= Work request =
Please keep to the lines below from the one with "The target was" through the one with "This is the", and restate them word for word, ends included.
Segment Start: Information given
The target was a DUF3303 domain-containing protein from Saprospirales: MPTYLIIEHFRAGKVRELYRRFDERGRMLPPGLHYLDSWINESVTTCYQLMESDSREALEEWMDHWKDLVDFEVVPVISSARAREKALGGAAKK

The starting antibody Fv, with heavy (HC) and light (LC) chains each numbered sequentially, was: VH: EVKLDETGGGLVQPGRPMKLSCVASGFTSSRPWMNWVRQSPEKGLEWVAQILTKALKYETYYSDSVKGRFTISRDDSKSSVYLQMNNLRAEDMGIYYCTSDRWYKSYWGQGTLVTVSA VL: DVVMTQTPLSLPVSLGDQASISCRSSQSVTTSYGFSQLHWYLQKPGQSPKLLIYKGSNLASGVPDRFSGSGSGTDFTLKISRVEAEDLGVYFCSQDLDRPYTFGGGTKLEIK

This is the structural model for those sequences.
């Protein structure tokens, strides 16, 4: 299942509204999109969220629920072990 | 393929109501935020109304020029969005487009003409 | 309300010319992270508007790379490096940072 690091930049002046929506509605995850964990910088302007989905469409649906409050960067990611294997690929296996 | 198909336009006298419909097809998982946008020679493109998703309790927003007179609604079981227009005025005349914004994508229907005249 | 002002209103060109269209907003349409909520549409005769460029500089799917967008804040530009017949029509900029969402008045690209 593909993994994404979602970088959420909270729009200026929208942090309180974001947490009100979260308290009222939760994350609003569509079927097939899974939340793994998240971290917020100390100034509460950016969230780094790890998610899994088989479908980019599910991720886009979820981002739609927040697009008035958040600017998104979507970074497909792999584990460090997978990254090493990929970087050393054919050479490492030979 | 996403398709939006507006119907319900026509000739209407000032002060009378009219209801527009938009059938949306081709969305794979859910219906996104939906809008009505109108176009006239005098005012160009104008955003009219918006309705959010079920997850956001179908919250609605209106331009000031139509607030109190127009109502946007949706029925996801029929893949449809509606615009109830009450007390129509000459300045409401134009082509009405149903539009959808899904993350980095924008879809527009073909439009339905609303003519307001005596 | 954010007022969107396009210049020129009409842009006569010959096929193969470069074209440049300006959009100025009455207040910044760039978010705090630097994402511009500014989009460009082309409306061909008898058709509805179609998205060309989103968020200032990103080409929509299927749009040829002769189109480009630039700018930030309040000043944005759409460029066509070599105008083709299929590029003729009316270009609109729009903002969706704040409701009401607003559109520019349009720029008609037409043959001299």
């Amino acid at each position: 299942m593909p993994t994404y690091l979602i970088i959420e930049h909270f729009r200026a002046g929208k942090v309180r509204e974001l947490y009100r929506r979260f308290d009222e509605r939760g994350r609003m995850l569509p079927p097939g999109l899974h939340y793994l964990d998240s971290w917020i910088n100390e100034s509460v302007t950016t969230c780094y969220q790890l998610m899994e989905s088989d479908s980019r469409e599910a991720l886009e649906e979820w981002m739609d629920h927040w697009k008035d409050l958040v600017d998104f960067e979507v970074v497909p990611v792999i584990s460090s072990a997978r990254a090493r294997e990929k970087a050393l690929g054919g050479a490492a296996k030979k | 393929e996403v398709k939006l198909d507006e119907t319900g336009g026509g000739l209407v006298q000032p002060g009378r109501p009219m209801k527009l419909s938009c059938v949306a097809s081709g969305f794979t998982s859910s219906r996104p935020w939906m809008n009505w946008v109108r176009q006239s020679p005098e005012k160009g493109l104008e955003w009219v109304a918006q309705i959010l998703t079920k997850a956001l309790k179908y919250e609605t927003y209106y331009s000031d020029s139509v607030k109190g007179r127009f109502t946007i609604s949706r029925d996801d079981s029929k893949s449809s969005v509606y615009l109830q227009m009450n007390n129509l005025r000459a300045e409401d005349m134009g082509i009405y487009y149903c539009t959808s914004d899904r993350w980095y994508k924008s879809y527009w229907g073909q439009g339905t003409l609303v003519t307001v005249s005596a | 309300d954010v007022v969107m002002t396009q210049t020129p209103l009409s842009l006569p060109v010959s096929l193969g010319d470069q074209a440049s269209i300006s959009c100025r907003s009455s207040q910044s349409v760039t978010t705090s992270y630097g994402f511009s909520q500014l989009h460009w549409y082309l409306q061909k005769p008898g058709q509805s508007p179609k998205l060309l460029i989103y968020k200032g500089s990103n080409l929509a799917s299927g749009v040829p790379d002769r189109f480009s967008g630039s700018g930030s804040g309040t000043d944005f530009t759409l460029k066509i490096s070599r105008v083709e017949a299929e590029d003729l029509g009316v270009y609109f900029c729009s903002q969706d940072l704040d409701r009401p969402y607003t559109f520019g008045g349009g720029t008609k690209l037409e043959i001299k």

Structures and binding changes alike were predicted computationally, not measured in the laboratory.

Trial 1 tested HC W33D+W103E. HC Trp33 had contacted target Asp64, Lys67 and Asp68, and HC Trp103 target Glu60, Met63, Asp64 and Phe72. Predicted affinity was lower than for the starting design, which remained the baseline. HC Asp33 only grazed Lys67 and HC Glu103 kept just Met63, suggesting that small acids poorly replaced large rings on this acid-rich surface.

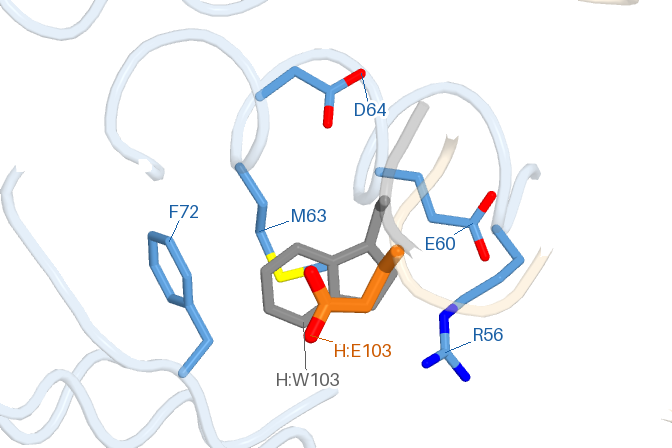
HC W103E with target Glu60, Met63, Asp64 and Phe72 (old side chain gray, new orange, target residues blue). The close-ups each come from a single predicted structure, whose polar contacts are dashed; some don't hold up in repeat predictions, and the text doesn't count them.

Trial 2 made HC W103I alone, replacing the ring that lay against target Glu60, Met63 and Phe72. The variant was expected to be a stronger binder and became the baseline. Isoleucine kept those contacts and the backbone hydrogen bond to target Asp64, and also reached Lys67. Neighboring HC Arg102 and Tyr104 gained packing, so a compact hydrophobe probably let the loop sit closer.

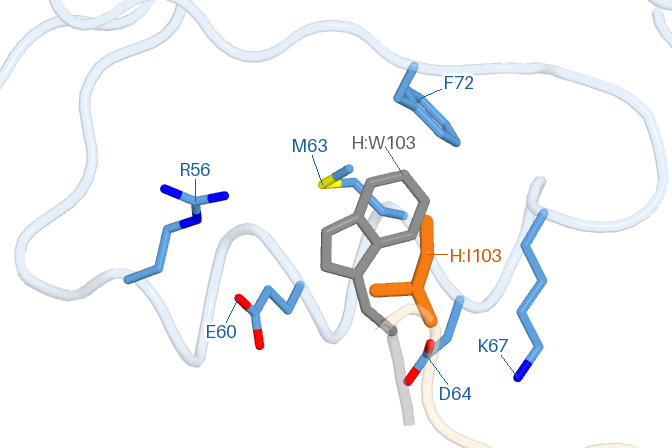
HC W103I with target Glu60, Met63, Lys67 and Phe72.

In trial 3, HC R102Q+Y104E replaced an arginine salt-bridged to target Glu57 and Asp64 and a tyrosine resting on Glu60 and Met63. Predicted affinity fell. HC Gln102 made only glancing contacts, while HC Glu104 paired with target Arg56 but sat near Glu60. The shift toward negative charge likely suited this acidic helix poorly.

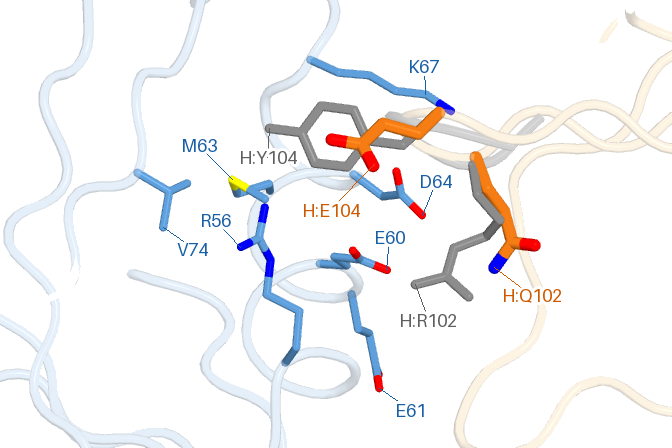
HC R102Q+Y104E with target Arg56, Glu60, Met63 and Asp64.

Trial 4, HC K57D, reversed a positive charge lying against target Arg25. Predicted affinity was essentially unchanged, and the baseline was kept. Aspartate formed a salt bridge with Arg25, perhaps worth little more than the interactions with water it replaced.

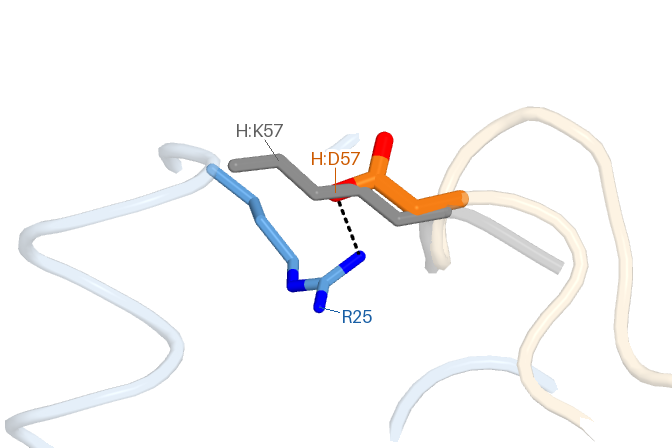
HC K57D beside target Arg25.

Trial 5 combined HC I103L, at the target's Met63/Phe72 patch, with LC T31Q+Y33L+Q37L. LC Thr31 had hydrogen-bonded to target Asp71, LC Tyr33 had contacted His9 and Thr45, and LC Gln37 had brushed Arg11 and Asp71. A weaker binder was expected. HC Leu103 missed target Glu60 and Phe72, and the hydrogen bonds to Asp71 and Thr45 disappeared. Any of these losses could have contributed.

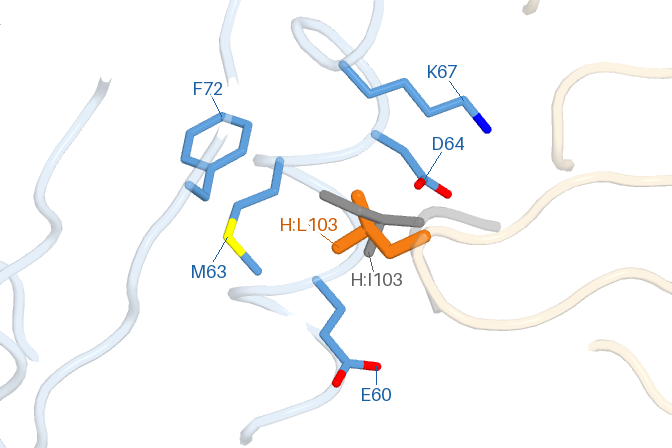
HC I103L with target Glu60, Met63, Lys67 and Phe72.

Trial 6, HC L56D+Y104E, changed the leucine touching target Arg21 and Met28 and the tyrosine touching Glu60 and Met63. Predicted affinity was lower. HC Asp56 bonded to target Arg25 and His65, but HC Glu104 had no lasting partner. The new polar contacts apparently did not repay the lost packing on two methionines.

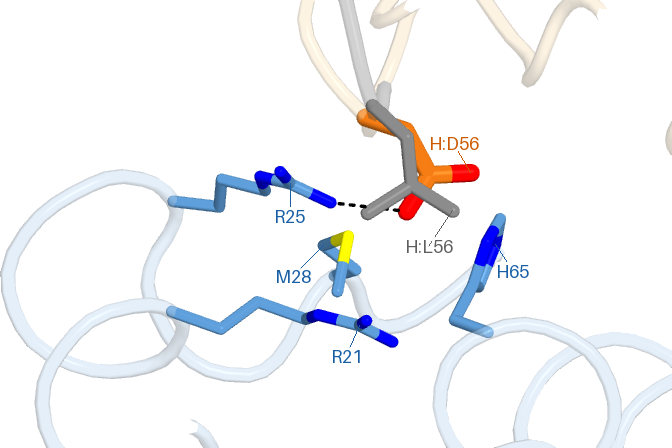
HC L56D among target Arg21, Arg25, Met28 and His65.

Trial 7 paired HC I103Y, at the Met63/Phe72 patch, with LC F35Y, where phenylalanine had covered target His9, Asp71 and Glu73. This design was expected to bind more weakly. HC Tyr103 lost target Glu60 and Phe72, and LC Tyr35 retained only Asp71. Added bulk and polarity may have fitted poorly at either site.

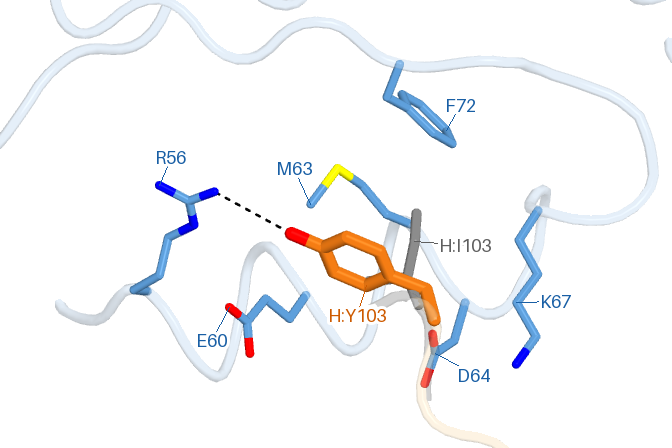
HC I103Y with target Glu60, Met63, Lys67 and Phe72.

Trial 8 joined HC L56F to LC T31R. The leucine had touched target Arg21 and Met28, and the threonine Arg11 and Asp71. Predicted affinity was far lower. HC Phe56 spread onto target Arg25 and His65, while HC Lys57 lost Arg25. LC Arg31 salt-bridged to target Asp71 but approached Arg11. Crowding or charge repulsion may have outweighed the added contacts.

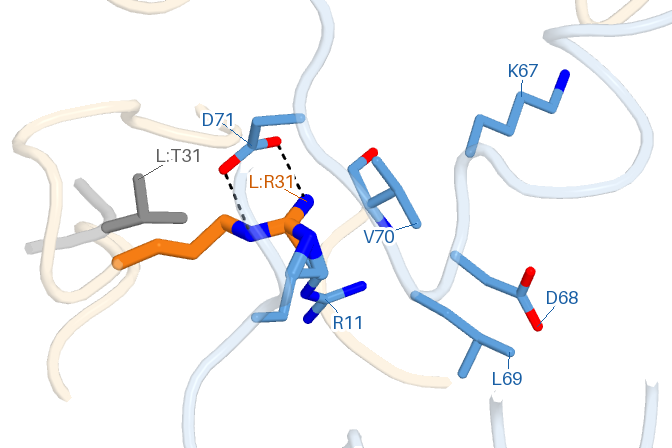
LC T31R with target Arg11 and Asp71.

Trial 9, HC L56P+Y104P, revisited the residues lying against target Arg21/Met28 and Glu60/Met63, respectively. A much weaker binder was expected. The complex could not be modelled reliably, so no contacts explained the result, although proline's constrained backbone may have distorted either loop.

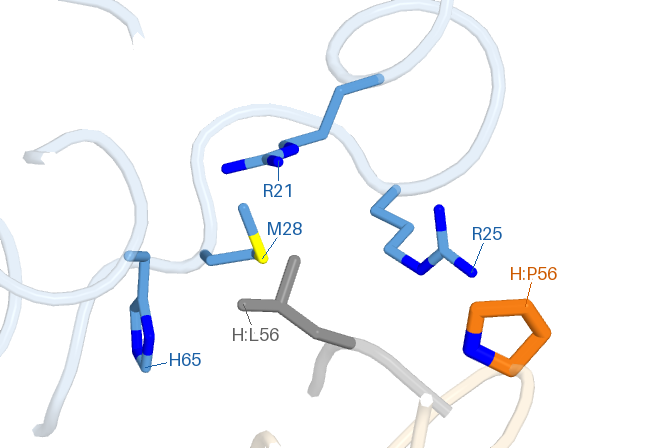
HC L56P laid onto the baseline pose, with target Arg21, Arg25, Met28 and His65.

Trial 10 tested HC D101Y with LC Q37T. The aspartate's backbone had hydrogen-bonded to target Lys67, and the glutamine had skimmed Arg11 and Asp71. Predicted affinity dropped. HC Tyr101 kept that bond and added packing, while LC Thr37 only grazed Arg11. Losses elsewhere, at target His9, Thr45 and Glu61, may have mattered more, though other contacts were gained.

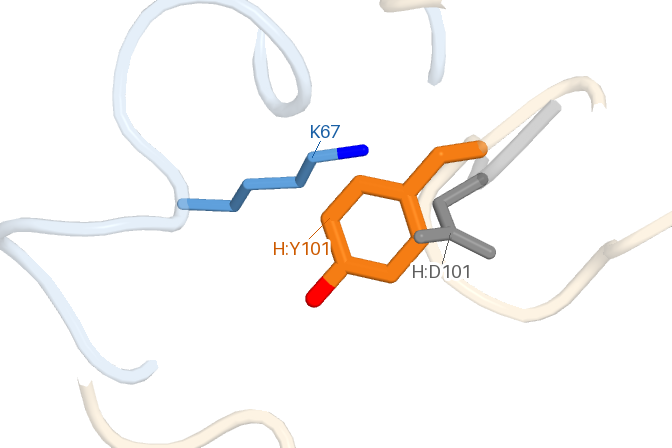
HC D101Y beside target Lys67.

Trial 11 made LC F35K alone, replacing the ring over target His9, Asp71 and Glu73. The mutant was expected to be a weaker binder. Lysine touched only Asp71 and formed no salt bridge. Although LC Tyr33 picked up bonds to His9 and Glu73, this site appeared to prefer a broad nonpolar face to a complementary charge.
Segment End: Information given
Segment Start: Information given
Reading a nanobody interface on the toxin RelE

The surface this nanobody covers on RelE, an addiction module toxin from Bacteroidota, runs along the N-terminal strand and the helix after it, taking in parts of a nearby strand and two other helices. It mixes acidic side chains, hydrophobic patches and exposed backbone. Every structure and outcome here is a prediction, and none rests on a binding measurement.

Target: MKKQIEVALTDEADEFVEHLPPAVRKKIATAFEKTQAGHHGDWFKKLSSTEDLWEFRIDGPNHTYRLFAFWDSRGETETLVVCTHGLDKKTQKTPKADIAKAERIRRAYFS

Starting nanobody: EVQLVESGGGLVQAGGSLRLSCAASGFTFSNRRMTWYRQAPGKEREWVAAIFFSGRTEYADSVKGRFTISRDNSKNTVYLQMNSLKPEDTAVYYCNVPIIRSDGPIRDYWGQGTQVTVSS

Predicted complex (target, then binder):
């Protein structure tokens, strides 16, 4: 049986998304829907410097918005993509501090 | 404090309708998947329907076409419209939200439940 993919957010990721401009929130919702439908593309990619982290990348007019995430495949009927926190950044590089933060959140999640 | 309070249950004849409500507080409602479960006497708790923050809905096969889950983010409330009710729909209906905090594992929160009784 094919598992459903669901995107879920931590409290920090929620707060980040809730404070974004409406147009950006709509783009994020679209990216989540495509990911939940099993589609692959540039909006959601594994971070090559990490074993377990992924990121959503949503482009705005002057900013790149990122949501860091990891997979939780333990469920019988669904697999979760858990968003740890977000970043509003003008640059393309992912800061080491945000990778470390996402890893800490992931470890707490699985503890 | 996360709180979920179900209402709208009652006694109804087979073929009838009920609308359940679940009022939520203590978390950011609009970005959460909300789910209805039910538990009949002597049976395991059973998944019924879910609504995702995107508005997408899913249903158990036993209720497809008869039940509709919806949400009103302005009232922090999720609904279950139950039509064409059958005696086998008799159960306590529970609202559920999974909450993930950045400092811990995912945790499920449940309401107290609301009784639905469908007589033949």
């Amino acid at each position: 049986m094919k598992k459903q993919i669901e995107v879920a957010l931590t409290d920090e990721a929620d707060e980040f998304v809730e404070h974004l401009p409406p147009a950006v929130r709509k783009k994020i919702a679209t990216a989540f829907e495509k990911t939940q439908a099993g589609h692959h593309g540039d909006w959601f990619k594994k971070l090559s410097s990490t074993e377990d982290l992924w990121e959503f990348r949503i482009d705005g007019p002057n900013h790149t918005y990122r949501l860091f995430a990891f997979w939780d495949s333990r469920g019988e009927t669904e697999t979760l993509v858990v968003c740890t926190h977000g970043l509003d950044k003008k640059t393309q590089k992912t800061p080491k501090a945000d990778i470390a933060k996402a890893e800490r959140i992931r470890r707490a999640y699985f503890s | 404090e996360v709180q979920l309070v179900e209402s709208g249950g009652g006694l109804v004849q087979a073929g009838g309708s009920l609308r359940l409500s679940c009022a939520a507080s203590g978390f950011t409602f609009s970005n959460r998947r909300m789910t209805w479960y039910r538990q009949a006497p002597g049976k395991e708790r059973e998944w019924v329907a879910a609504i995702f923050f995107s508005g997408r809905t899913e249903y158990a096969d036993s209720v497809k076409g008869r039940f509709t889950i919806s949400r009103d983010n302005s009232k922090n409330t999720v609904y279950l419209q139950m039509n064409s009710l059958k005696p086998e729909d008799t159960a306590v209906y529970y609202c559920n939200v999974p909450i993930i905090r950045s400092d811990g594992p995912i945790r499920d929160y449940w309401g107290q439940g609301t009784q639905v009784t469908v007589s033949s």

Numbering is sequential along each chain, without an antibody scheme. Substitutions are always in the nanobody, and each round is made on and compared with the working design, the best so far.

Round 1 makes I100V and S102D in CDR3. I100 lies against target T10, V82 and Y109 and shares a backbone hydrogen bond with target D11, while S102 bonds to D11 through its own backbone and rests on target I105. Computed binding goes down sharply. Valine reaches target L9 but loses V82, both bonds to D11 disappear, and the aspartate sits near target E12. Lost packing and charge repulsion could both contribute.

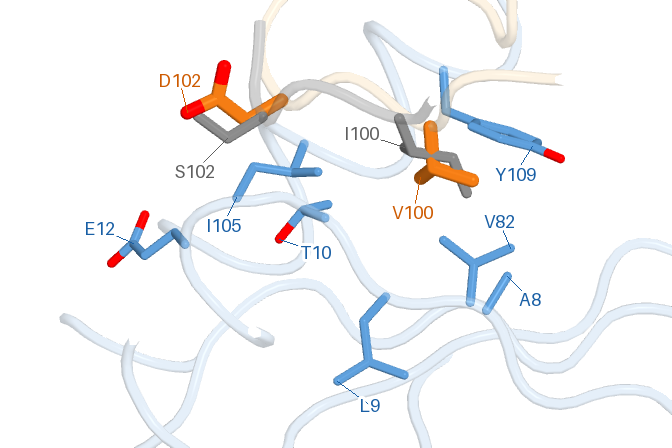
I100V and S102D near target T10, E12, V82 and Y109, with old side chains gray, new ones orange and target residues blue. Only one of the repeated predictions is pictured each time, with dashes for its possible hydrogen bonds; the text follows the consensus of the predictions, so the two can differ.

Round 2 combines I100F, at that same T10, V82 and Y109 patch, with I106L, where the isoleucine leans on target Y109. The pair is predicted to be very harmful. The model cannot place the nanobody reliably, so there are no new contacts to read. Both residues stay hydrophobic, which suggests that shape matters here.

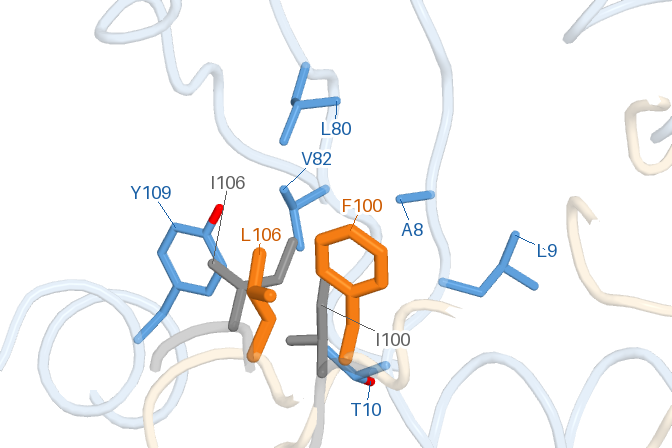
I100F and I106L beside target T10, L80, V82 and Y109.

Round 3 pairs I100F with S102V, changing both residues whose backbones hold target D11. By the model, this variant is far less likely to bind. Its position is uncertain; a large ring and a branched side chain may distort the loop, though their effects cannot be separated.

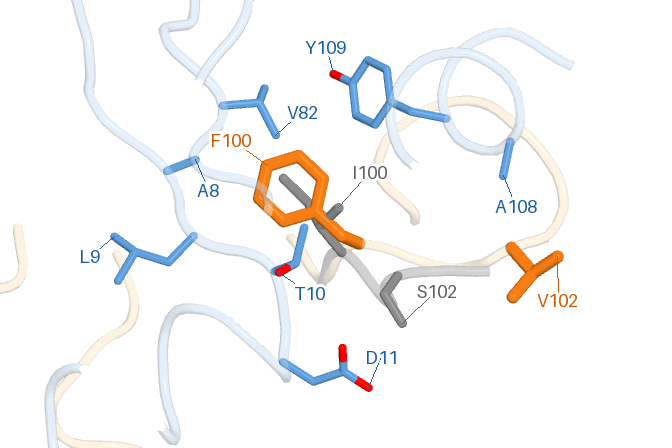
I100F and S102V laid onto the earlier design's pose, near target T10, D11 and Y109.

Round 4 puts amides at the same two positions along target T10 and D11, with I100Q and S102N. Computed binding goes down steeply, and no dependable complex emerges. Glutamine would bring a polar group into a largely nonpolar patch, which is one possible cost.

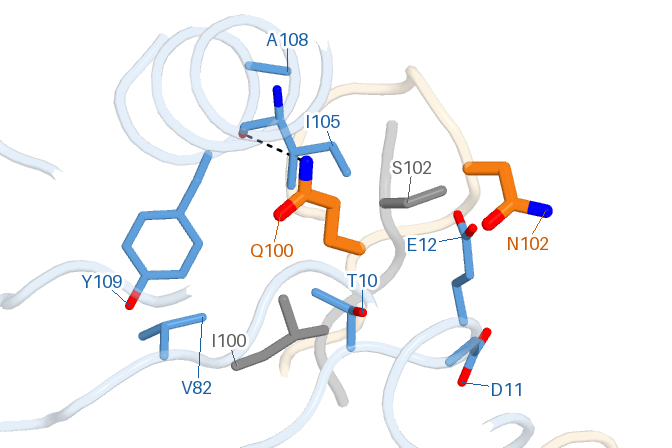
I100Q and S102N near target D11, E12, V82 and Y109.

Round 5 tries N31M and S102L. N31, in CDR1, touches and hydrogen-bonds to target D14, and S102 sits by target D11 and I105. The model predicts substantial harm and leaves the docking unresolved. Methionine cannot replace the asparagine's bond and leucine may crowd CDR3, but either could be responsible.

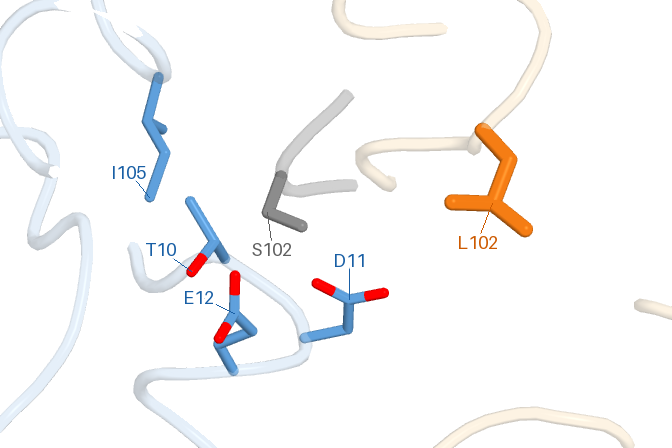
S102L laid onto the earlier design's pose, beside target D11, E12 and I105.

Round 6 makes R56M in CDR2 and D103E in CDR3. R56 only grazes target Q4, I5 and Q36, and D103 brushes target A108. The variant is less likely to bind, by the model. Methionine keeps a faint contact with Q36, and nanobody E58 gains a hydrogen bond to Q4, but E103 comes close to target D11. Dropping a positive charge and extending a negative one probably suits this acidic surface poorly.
Segment End: Information given
= Response to the exercise =
The target was a DUF3303 domain-containing protein from Saprospirales: MPTYLIIEHFRAGKVRELYRRFDERGRMLPPGLHYLDSWINESVTTCYQLMESDSREALEEWMDHWKDLVDFEVVPVISSARAREKALGGAAKK

The starting antibody Fv, with heavy (HC) and light (LC) chains each numbered sequentially, was: VH: EVKLDETGGGLVQPGRPMKLSCVASGFTSSRPWMNWVRQSPEKGLEWVAQILTKALKYETYYSDSVKGRFTISRDDSKSSVYLQMNNLRAEDMGIYYCTSDRWYKSYWGQGTLVTVSA VL: DVVMTQTPLSLPVSLGDQASISCRSSQSVTTSYGFSQLHWYLQKPGQSPKLLIYKGSNLASGVPDRFSGSGSGTDFTLKISRVEAEDLGVYFCSQDLDRPYTFGGGTKLEIK

This is the structural model for those sequences.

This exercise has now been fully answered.